[Stored data entries]
************
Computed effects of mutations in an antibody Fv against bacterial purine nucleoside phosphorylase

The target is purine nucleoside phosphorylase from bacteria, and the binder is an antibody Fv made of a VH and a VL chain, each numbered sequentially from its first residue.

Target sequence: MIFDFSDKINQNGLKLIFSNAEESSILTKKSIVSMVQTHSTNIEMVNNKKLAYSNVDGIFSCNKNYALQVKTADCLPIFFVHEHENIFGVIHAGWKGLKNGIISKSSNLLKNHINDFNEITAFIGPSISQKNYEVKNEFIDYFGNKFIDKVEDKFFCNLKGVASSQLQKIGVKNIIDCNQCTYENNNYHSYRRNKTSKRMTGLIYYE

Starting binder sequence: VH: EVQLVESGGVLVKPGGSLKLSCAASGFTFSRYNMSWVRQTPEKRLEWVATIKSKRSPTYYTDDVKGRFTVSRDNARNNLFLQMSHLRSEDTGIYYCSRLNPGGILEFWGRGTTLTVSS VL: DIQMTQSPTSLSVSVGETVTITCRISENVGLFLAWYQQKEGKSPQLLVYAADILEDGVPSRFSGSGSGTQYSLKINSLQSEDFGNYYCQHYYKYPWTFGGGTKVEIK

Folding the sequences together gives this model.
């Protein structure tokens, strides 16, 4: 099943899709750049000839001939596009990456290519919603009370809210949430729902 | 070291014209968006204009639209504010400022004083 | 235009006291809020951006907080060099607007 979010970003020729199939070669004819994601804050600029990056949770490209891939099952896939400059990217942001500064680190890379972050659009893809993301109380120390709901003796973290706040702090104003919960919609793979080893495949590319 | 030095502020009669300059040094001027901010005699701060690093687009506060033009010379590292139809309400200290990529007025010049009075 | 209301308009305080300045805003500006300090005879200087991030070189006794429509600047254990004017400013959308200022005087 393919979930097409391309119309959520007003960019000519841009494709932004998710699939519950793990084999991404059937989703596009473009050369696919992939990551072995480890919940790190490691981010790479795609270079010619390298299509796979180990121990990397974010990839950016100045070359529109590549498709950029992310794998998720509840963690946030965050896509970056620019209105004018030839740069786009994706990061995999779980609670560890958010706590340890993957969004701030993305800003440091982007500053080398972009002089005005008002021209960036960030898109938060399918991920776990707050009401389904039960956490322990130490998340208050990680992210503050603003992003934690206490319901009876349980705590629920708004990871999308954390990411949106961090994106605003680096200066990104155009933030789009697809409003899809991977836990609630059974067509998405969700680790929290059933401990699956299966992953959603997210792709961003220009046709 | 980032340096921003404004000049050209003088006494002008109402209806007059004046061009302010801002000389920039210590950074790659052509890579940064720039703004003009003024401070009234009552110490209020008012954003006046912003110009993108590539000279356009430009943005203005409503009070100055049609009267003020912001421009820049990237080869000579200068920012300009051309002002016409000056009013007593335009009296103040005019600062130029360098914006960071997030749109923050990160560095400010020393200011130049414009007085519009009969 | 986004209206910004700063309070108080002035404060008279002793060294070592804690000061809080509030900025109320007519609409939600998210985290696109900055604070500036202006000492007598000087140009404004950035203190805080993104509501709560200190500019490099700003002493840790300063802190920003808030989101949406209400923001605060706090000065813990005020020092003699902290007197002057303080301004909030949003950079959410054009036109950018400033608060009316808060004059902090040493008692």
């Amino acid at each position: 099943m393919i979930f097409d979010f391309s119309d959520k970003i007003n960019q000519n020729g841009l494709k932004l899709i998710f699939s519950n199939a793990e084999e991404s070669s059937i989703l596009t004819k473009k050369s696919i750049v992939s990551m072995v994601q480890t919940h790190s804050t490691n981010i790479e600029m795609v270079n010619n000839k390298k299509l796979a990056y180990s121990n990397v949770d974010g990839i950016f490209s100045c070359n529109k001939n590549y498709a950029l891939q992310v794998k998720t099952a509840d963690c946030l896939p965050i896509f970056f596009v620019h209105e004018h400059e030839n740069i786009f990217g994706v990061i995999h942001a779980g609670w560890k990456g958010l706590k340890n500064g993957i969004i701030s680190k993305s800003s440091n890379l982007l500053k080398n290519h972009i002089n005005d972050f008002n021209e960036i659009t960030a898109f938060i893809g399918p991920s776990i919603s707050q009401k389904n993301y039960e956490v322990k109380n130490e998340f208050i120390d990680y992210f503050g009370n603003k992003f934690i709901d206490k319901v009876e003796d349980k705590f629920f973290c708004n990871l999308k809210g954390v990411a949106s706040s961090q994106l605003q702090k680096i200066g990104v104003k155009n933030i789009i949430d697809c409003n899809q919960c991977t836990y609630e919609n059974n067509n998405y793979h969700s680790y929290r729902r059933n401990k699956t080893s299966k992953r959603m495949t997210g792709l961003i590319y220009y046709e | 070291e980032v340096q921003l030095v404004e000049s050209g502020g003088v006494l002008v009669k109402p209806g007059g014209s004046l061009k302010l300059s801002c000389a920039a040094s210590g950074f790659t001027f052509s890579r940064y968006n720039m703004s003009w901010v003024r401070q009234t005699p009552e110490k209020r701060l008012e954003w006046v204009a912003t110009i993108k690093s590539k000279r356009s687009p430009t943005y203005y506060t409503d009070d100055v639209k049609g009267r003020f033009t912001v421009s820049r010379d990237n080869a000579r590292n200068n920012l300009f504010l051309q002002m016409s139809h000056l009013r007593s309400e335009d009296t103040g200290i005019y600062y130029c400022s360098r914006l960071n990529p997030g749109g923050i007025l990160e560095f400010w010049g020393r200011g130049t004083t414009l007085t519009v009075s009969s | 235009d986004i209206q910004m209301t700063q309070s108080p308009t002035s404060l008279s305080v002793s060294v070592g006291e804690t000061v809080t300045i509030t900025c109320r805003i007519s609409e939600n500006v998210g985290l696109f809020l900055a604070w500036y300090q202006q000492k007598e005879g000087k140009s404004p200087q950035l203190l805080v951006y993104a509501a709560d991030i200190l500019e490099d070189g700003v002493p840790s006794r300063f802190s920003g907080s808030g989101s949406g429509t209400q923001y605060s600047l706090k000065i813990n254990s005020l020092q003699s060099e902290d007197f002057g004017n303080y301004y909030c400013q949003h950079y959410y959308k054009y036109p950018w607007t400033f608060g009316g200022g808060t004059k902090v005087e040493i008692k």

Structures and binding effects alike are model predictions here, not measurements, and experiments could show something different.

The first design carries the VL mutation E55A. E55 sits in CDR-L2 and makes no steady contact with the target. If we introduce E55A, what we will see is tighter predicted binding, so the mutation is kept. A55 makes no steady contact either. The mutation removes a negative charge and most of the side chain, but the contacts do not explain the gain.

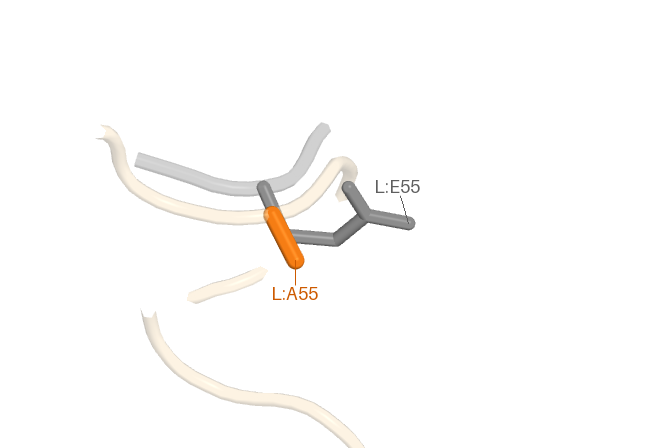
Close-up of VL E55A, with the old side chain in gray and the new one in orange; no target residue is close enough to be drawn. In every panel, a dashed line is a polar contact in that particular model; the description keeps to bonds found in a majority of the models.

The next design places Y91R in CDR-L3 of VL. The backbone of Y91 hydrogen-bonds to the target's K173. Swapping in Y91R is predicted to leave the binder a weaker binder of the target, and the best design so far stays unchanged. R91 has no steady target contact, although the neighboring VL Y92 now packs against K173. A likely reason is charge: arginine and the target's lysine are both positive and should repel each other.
************
WHAT YOU ARE ASKED TO DO
Report every line in the data that holds "predicted", copying each one.

EXERCISE ANSWER
The first design carries the VL mutation E55A. E55 sits in CDR-L2 and makes no steady contact with the target. If we introduce E55A, what we will see is tighter predicted binding, so the mutation is kept. A55 makes no steady contact either. The mutation removes a negative charge and most of the side chain, but the contacts do not explain the gain.
The next design places Y91R in CDR-L3 of VL. The backbone of Y91 hydrogen-bonds to the target's K173. Swapping in Y91R is predicted to leave the binder a weaker binder of the target, and the best design so far stays unchanged. R91 has no steady target contact, although the neighboring VL Y92 now packs against K173. A likely reason is charge: arginine and the target's lysine are both positive and should repel each other.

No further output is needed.